M. Frédéric Hohl (R). Merci, Monsieur le président. Je prends la parole, comme nous sommes aux extraits...

Le président. J'allais le rappeler !

M. Frédéric Hohl. Merci, Monsieur le président, c'était juste avant que vous le fassiez... Non, effectivement, il n'y avait rien de méchant dans ces questions. On a posé des questions assez claires, en commission des finances, sur ces abonnements, et puis surtout sur les effectifs. On a été un peu, je ne veux pas dire choqués, mais on se posait des tas de questions sur cet effectif qui semble beaucoup plus grand que dans d'autres cantons. Malheureusement, on n'a pas encore obtenu les réponses. Alors on se réjouit de les recevoir, auquel cas on viendra dire: «Eh bien, effectivement, nous avons reçu les réponses et nous sommes heureux.» Mais, pour l'instant, nous sommes très inquiets concernant ces effectifs.

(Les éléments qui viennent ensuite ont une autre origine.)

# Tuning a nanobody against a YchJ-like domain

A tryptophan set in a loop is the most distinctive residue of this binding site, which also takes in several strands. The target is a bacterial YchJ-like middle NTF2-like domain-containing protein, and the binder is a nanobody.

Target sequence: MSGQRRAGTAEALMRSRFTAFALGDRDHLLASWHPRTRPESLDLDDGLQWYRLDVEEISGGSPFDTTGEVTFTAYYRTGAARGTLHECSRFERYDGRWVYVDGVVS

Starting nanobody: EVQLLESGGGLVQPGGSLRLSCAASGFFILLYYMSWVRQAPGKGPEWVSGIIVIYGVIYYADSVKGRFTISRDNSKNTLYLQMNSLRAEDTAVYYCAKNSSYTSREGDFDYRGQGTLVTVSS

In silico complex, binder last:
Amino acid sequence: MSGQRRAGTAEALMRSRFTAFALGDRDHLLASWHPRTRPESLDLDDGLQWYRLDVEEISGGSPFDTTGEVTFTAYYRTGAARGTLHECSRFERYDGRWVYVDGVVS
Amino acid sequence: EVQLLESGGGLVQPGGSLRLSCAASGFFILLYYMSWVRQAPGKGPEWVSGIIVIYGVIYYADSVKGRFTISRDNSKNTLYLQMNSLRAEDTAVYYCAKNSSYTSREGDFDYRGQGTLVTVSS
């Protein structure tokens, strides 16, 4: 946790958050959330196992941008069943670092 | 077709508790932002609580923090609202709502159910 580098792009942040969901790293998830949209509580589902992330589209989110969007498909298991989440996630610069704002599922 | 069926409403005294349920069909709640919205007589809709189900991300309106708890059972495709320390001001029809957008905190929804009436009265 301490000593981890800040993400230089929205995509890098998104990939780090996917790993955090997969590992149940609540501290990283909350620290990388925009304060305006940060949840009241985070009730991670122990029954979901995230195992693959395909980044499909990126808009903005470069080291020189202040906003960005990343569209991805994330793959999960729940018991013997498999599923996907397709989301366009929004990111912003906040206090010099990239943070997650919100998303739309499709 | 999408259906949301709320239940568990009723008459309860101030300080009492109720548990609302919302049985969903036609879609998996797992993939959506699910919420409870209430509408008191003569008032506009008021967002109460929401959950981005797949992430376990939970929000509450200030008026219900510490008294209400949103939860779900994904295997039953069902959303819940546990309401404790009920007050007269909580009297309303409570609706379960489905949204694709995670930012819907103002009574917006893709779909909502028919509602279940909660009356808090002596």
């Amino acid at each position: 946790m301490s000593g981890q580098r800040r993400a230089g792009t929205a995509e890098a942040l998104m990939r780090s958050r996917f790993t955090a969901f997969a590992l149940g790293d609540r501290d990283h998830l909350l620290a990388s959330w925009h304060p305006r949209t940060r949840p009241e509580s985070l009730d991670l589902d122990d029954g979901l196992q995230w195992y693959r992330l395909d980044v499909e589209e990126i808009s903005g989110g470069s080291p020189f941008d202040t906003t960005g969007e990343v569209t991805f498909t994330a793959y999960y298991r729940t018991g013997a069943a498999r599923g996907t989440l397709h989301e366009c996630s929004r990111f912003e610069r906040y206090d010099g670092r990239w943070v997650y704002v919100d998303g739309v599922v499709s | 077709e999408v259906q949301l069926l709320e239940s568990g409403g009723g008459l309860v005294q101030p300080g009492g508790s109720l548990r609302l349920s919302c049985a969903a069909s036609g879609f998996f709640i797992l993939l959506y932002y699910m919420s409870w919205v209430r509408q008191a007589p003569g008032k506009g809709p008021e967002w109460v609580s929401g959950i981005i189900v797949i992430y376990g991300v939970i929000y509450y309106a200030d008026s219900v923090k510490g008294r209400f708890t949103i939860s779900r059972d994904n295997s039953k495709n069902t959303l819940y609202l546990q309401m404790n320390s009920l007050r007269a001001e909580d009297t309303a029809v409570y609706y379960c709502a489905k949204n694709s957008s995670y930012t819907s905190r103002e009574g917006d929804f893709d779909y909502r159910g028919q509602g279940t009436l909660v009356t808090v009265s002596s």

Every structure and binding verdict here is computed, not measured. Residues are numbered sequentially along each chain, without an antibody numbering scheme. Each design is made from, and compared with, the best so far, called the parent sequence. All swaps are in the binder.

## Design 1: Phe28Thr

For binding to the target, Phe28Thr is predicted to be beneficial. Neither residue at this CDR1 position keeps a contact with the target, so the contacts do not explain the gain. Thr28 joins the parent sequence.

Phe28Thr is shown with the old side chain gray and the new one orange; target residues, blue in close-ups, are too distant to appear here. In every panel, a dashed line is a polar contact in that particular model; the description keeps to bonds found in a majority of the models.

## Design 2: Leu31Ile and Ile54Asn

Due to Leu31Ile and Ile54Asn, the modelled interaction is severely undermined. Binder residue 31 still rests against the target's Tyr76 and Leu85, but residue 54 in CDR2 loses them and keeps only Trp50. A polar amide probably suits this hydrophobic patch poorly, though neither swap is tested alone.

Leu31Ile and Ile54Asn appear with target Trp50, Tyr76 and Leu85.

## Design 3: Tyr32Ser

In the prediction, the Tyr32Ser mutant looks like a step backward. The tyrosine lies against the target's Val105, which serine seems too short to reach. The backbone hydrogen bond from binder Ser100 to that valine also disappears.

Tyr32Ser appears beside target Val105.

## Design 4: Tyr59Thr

M. Claude Aubert (L), rapporteur ad interim. J'aimerais donner brièvement la parole à quelqu'un qui a été cité. (L'orateur enclenche son téléphone portable: une sonnerie émet le cri d'un oiseau.) Je remercie le colvert d'avoir imité le «Canard enchaîné» ! (Rires.)

Le président. Mesdames et Messieurs, nous sommes en procédure de vote. La commission recommande le renvoi de ce rapport au Conseil d'Etat.

Mis aux voix, le renvoi du rapport RD 863-A au Conseil d'Etat est adopté par 52 oui (unanimité des votants).